The Willamette Week out of Portland became the 7th newspaper to endorse Knute for Secretary of State. That makes the tally 7 for 7.
Secretary of State
Knute Buehler (Republican)
Incumbent Kate Brown made a grab for headlines and credibility last month when she pledged to limit her expenditures in this race to $1 million. Brown’s proposed limit was late, insincere and ineffective, befitting a tenure in which she has often seemed a step behind. She probably wouldn’t have been able to top $1 million anyway, making her pledge hollow.

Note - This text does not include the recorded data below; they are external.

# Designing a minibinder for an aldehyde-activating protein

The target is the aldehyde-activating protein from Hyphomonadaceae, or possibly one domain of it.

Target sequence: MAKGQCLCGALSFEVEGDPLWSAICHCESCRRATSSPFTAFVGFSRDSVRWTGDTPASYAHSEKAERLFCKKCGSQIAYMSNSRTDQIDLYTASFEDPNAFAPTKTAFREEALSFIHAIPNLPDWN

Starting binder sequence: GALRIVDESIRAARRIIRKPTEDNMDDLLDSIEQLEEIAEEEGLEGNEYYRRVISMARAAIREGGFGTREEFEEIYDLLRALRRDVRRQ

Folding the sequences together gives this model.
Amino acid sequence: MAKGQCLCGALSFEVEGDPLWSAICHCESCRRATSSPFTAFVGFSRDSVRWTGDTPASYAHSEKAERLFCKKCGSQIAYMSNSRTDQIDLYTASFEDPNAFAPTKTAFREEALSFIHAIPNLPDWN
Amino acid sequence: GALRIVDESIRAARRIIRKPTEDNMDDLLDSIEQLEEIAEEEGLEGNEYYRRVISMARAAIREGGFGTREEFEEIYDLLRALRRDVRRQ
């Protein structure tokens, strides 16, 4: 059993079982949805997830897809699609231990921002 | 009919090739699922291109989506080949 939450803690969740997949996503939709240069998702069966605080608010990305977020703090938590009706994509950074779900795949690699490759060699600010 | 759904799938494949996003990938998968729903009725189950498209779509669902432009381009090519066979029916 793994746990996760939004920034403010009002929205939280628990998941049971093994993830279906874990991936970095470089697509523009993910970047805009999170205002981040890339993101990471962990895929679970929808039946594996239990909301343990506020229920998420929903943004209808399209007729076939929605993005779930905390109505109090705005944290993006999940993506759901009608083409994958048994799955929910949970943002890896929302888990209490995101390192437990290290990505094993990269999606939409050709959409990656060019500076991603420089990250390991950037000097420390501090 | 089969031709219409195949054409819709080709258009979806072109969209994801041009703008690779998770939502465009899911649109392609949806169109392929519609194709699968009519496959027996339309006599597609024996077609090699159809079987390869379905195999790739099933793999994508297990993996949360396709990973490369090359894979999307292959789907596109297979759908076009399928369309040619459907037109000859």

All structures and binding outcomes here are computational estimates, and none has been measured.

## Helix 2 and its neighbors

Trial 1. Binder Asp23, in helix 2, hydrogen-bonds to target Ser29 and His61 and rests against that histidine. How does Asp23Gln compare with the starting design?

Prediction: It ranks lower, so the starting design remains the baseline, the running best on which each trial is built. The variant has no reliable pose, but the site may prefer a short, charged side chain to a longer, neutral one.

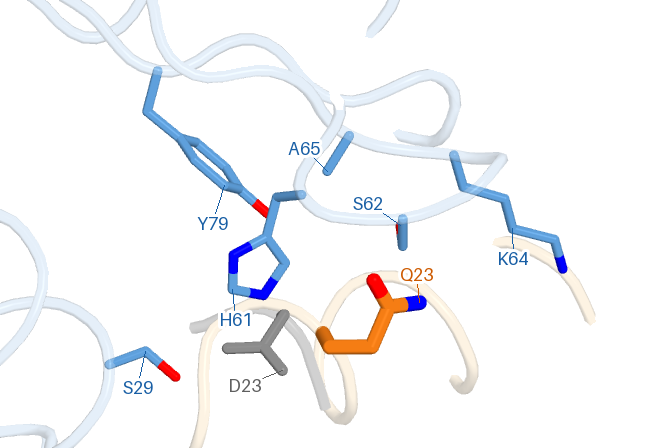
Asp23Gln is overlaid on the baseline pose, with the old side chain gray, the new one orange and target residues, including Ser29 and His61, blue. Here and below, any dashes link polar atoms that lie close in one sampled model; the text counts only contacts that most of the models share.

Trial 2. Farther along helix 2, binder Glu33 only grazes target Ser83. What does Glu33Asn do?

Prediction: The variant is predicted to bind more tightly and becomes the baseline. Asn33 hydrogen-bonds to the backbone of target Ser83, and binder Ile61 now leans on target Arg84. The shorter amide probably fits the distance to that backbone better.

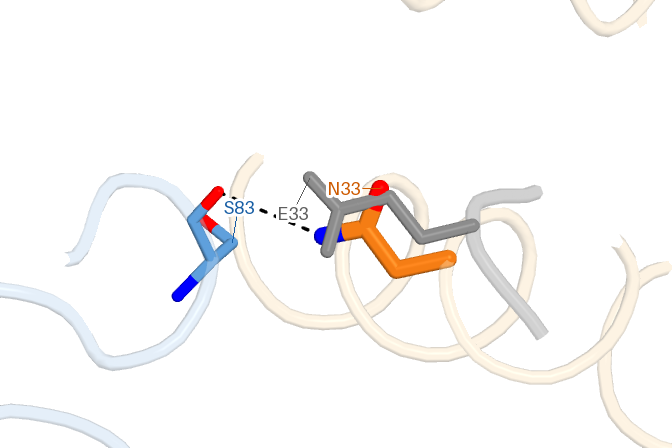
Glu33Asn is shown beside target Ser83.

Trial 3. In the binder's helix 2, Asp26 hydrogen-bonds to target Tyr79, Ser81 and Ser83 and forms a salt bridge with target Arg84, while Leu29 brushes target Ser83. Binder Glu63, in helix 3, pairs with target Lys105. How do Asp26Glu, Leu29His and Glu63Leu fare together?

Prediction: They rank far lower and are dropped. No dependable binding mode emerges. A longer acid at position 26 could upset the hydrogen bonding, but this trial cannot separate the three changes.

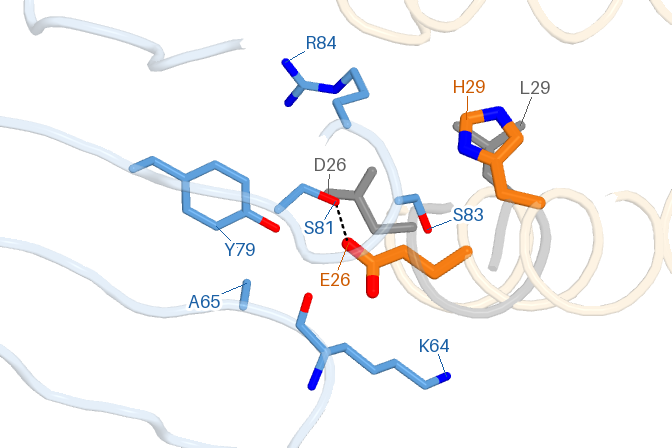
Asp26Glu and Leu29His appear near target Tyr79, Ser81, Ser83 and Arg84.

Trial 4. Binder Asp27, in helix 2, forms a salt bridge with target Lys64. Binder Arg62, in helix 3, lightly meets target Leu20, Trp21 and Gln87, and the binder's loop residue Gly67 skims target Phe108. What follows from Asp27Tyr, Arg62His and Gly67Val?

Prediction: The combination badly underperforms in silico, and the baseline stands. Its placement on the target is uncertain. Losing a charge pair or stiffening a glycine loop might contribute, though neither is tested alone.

Although in 2008 she pledged to support a constitutional amendment limiting campaign contributions (Oregon is one of just four states with no limits), Brown, a Democrat, has not done that or anything meaningful about stemming the flood of money into politics.
It’s one of her many failures in this job.
She refused to investigate Charlie Hales’ Washington-residence duplicity, and she rescheduled the Bureau of Labor and Industries election so incumbent Brad Avakian, a fellow Democrat who faced a difficult re-election race, could delay his day of reckoning until November, when turnout would help him more. Brown denies a partisan sop to Avakian, but her credibility is badly damaged.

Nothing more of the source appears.